* [What to produce]:
The answer must consist of every line in the data below that holds the word "sequence".

-------- Study material --------

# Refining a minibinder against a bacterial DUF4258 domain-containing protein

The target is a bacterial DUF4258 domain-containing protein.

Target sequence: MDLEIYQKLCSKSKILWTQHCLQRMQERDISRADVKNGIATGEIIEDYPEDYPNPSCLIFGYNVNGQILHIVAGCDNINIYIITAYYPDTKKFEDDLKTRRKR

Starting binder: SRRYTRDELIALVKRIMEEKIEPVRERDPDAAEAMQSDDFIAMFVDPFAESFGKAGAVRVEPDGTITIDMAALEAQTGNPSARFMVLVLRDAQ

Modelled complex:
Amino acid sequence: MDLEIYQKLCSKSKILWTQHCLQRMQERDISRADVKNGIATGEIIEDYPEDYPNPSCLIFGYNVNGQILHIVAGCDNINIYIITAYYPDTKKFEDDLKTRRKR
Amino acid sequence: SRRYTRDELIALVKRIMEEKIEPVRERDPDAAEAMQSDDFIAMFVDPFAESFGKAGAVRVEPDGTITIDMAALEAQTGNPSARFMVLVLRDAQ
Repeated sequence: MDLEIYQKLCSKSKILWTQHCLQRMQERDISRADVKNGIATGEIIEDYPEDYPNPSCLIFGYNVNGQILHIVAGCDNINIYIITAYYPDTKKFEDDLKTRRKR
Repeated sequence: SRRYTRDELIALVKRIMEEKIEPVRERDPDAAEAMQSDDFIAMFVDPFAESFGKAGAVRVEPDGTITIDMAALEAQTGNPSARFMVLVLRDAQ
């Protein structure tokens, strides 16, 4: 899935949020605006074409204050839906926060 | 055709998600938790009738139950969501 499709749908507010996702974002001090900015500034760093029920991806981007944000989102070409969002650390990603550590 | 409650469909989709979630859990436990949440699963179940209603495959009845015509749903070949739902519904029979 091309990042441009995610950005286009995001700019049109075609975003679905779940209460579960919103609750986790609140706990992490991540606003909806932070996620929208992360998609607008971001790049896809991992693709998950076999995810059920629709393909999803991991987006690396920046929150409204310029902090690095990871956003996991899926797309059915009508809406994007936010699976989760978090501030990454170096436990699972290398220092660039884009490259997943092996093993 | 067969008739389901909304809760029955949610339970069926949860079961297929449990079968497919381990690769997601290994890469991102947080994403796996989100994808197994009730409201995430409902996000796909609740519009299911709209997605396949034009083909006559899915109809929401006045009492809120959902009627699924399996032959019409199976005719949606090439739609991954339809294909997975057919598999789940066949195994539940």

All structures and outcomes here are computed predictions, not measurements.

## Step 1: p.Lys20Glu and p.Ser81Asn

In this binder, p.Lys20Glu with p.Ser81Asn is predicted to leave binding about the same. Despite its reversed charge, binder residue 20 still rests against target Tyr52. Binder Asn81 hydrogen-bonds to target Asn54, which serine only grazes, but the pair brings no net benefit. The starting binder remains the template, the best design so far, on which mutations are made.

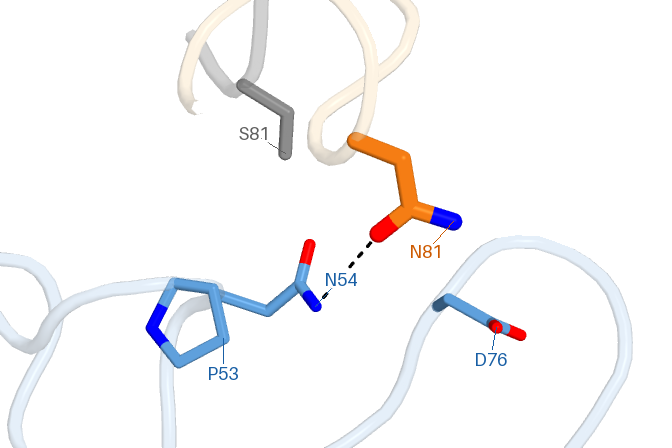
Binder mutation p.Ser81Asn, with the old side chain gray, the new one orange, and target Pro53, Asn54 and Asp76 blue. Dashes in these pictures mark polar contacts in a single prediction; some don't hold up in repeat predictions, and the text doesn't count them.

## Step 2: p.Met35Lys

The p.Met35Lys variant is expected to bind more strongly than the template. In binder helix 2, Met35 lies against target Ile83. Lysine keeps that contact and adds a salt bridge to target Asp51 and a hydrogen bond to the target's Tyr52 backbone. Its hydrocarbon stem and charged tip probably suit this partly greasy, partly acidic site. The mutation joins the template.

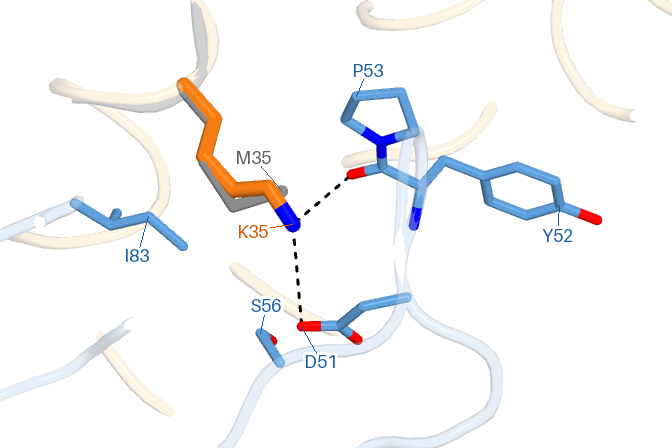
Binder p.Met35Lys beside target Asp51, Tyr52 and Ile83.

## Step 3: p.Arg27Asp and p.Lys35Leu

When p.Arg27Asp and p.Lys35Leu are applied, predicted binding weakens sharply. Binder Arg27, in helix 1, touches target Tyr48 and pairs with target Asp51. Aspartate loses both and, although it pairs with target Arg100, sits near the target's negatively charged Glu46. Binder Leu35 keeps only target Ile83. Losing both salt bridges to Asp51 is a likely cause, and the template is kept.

--------

* [Your response]:
Target sequence: MDLEIYQKLCSKSKILWTQHCLQRMQERDISRADVKNGIATGEIIEDYPEDYPNPSCLIFGYNVNGQILHIVAGCDNINIYIITAYYPDTKKFEDDLKTRRKR
Amino acid sequence: MDLEIYQKLCSKSKILWTQHCLQRMQERDISRADVKNGIATGEIIEDYPEDYPNPSCLIFGYNVNGQILHIVAGCDNINIYIITAYYPDTKKFEDDLKTRRKR
Amino acid sequence: SRRYTRDELIALVKRIMEEKIEPVRERDPDAAEAMQSDDFIAMFVDPFAESFGKAGAVRVEPDGTITIDMAALEAQTGNPSARFMVLVLRDAQ
Repeated sequence: MDLEIYQKLCSKSKILWTQHCLQRMQERDISRADVKNGIATGEIIEDYPEDYPNPSCLIFGYNVNGQILHIVAGCDNINIYIITAYYPDTKKFEDDLKTRRKR
Repeated sequence: SRRYTRDELIALVKRIMEEKIEPVRERDPDAAEAMQSDDFIAMFVDPFAESFGKAGAVRVEPDGTITIDMAALEAQTGNPSARFMVLVLRDAQ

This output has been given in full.